Segment Start: PROVIDED DATA
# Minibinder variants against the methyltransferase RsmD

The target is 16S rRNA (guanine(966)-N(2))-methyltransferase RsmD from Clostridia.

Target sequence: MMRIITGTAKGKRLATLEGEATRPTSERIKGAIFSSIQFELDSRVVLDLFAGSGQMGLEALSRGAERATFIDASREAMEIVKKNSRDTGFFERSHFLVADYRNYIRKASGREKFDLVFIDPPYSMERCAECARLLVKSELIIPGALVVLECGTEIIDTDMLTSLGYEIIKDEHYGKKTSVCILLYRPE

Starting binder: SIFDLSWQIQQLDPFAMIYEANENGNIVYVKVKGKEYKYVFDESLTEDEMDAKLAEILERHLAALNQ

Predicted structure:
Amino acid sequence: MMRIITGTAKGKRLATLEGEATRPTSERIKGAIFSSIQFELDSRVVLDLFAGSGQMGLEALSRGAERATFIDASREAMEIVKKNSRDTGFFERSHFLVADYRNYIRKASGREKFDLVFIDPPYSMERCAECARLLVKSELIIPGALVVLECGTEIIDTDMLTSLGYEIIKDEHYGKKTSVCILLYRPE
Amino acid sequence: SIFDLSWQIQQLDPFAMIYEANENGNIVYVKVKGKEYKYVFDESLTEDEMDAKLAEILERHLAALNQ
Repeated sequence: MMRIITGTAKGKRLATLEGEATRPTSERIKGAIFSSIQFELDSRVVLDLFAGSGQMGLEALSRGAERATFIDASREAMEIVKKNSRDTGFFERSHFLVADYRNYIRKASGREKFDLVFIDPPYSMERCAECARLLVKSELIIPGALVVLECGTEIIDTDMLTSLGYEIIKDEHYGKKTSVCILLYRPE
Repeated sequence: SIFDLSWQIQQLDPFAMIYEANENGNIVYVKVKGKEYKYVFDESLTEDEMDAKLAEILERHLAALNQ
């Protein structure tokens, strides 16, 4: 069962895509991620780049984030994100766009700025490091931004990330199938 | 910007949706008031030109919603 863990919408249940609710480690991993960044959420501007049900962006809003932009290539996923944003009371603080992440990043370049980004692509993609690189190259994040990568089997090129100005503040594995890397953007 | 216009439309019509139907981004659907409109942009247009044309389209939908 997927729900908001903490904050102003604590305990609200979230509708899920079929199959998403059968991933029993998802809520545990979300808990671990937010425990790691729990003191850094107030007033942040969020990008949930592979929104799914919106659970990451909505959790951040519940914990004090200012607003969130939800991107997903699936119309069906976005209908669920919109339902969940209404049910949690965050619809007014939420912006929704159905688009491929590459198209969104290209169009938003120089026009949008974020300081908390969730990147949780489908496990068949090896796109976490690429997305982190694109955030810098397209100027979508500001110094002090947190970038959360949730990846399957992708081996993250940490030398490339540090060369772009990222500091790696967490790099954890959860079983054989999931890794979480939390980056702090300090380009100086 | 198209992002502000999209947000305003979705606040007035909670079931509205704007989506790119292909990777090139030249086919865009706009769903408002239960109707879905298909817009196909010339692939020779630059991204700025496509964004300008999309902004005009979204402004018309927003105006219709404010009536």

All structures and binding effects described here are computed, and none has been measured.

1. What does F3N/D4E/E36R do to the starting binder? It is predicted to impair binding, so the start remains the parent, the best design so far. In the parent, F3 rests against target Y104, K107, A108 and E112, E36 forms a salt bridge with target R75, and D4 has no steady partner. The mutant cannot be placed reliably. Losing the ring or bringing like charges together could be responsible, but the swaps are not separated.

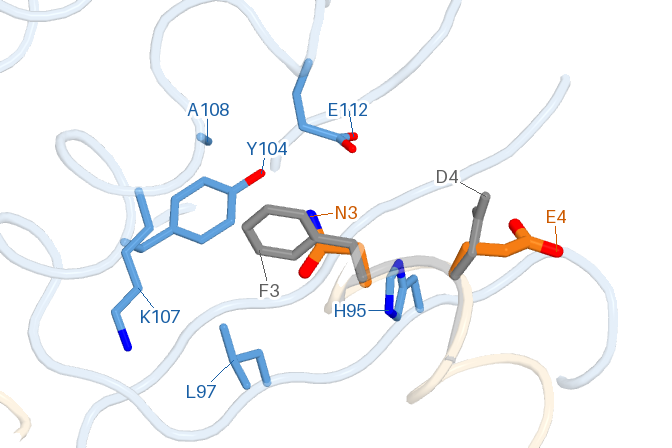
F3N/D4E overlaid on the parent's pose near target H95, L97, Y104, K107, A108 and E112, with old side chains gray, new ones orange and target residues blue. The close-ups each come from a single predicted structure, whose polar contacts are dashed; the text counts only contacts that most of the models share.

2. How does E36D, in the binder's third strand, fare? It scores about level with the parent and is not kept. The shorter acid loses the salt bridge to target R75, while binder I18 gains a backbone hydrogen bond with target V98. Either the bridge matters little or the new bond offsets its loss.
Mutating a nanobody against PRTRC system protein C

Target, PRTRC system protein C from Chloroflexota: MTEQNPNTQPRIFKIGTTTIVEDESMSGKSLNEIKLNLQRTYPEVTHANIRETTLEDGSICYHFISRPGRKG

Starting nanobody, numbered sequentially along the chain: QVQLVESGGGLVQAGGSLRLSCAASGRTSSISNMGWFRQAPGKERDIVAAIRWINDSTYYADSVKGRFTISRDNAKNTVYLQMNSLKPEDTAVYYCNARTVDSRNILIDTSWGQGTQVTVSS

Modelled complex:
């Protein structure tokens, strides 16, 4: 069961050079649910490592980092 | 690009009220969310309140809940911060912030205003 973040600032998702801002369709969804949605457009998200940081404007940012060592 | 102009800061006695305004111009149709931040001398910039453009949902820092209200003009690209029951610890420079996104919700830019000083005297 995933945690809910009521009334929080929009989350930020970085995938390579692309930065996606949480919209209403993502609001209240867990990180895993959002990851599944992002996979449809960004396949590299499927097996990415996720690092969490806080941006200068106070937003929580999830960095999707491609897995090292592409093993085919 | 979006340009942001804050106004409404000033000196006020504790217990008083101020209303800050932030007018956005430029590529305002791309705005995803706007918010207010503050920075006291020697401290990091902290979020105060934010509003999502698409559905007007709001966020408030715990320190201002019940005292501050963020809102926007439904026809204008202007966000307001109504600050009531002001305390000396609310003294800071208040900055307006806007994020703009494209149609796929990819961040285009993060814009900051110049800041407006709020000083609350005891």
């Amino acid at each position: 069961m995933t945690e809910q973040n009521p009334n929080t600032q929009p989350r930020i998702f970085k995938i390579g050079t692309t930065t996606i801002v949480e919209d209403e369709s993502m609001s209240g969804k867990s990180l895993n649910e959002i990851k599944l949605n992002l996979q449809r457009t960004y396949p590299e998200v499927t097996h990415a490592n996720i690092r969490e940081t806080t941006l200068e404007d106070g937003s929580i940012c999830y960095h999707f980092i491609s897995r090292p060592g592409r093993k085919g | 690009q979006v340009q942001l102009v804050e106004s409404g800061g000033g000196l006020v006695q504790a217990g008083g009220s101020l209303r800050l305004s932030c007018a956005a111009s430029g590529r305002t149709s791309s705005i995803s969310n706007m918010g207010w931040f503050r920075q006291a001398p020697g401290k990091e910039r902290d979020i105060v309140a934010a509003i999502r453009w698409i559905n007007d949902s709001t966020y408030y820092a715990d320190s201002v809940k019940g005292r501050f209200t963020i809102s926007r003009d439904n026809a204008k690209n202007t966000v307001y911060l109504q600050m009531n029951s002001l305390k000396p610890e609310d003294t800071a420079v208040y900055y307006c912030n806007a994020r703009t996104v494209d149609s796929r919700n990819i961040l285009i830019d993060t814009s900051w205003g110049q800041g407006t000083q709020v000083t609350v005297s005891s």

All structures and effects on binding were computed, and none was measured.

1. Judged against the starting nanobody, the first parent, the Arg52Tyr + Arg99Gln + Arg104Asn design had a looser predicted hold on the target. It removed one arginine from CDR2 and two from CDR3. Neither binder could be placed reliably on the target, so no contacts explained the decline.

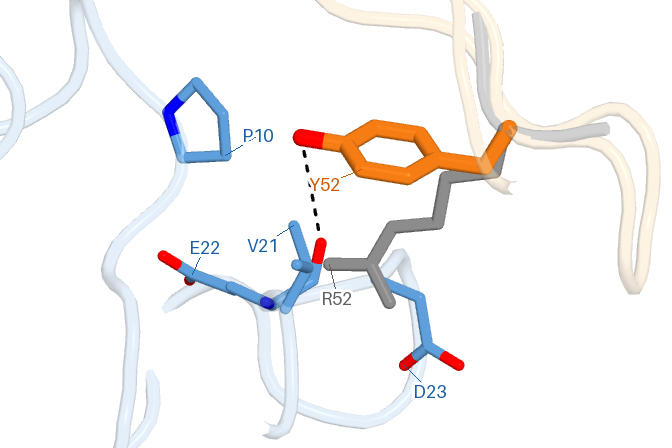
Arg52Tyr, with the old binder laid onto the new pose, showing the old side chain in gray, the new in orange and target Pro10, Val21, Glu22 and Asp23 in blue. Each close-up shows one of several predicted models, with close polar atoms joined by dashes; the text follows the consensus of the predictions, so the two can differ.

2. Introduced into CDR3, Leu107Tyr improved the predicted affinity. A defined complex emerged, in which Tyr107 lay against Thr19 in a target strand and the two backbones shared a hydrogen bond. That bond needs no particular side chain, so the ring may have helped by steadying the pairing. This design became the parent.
Segment End: PROVIDED DATA
> _EXERCISE OBJECTIVE_:
How many lines in the records hold the string "PRTRC"? Reply with the number only.

> _FINISHED EXERCISE_:
2